In Paradise Lost, Duke (and Milton) deal with the big questions: How did we get here? Where do we go next? Like Milton, Duke does not deal in stereotypes. His heroes are vulnerable and his villains are interesting and not altogether undeserving. Lucifer’s fall resembles a messy family squabble, presented in silhouette to Claude Debussy’s Claire de Lune, just one of the many ‘these you have loved’ tunes closing with Battle Hymn of the Republic. There is no question this man knows how to manipulate emotions.
Adam appears from a puff of smoke shielded by the obligatory fig leaf. Eve, a later addition and with an eye on waste management, is crafted from a spare rib. Between all this, and not forgetting the nifty sock-puppet snake, Duke has domestic life and kids to deal with. It is the morbid nightmares where he imagines his daughter’s death or injury that suggests the line the production is taking.
As Adam and Eve leave the Garden, Duke, back in street clothes, stands by the chair. A shower of water opens above him and continues relentlessly for the final ten minutes as he recites a litany of human landmarks and tragedies: Cain and Abel, the building of the Ark, the Tower of Babel, the birth of Christ, the Massacre of the Innocents, the Holocaust.

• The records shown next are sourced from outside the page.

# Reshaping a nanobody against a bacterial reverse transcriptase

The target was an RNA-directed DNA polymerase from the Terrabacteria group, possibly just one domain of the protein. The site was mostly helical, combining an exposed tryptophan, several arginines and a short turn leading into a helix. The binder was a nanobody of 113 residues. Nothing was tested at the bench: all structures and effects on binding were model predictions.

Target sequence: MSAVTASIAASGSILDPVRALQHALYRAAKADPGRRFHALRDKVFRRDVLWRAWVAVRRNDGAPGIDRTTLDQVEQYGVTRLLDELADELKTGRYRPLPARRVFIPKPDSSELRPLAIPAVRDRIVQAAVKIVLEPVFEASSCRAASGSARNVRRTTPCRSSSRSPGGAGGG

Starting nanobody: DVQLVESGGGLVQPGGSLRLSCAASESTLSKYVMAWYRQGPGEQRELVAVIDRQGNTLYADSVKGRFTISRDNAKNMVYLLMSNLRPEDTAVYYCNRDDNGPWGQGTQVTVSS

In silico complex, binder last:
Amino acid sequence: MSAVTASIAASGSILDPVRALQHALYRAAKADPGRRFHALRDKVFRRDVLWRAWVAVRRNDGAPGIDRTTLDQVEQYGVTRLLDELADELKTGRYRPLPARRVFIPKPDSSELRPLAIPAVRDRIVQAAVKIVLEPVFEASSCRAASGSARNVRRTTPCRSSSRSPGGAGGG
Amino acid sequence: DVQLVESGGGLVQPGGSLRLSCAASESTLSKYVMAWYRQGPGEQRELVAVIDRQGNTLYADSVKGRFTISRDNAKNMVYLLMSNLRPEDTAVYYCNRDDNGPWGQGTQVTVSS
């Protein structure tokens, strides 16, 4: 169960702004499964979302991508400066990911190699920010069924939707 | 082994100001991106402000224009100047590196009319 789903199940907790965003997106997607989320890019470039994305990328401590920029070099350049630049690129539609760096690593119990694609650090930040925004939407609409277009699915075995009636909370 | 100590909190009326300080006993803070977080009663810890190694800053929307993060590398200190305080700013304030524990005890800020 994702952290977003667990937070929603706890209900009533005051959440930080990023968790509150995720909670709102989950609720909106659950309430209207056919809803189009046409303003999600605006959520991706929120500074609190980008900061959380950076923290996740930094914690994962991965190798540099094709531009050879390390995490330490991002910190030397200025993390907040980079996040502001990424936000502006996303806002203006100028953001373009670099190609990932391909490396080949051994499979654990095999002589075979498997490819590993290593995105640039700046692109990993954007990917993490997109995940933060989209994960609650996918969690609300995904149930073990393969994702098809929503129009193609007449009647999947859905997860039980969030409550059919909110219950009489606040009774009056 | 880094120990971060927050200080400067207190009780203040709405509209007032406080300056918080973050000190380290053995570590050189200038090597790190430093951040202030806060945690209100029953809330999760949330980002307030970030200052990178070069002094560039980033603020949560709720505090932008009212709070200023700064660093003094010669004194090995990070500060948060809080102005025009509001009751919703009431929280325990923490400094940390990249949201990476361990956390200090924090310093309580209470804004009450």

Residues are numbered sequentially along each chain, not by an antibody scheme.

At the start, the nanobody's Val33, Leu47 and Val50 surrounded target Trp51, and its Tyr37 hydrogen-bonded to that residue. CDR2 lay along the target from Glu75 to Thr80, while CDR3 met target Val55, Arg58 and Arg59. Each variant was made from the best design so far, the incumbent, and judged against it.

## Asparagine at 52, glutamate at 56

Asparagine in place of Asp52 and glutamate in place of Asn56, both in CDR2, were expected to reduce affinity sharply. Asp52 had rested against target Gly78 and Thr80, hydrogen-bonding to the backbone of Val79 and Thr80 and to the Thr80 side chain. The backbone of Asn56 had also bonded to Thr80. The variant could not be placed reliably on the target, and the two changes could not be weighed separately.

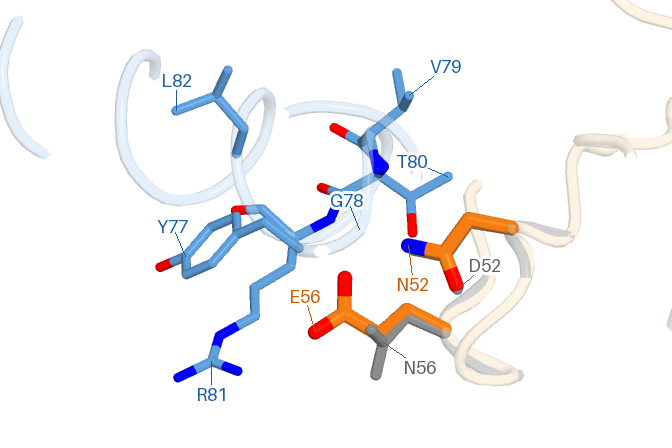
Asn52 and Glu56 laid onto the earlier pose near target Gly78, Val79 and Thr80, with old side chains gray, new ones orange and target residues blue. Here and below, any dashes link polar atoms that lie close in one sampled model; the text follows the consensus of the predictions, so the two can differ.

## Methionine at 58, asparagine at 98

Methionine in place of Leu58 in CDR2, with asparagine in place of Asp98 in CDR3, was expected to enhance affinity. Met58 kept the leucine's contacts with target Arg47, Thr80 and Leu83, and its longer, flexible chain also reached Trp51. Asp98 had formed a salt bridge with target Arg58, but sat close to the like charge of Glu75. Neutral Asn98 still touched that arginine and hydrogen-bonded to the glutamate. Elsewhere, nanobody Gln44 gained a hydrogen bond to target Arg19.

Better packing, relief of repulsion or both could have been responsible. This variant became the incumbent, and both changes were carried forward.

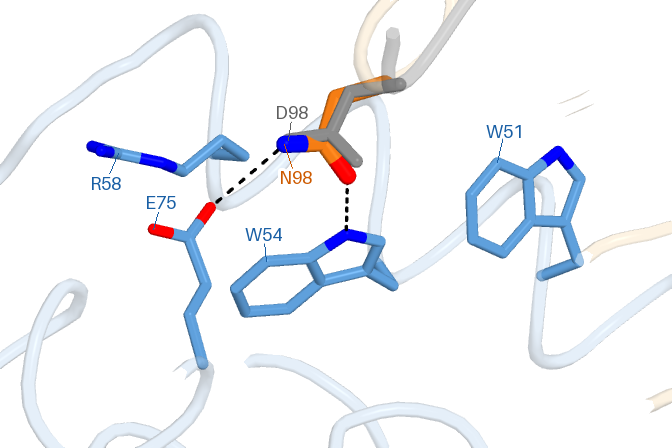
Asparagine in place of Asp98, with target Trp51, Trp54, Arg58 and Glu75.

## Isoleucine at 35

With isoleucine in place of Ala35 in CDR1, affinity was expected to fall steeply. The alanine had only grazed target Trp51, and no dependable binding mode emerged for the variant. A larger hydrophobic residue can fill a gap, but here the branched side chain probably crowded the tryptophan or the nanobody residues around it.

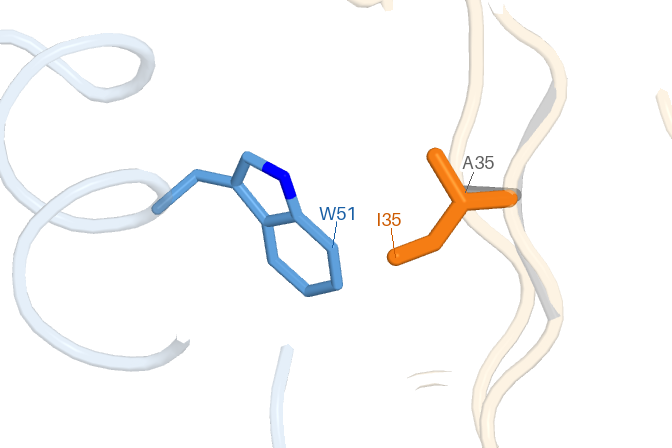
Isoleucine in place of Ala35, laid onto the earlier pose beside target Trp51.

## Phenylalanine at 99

The closing moment is the crucifixion of Christ, avoiding the customary image of grieving mother, it is the voice of God the father we get. The Almighty pleading for another, for someone else, for anyone else to be hung in place of his son. The audacity and the originality of Duke’s thinking is breath-taking. We are left with a frightening sense that we’re going to hell in a handcart.
Duke opens many avenues to investigate but offers no answers. We’ll have to sort that one out ourselves.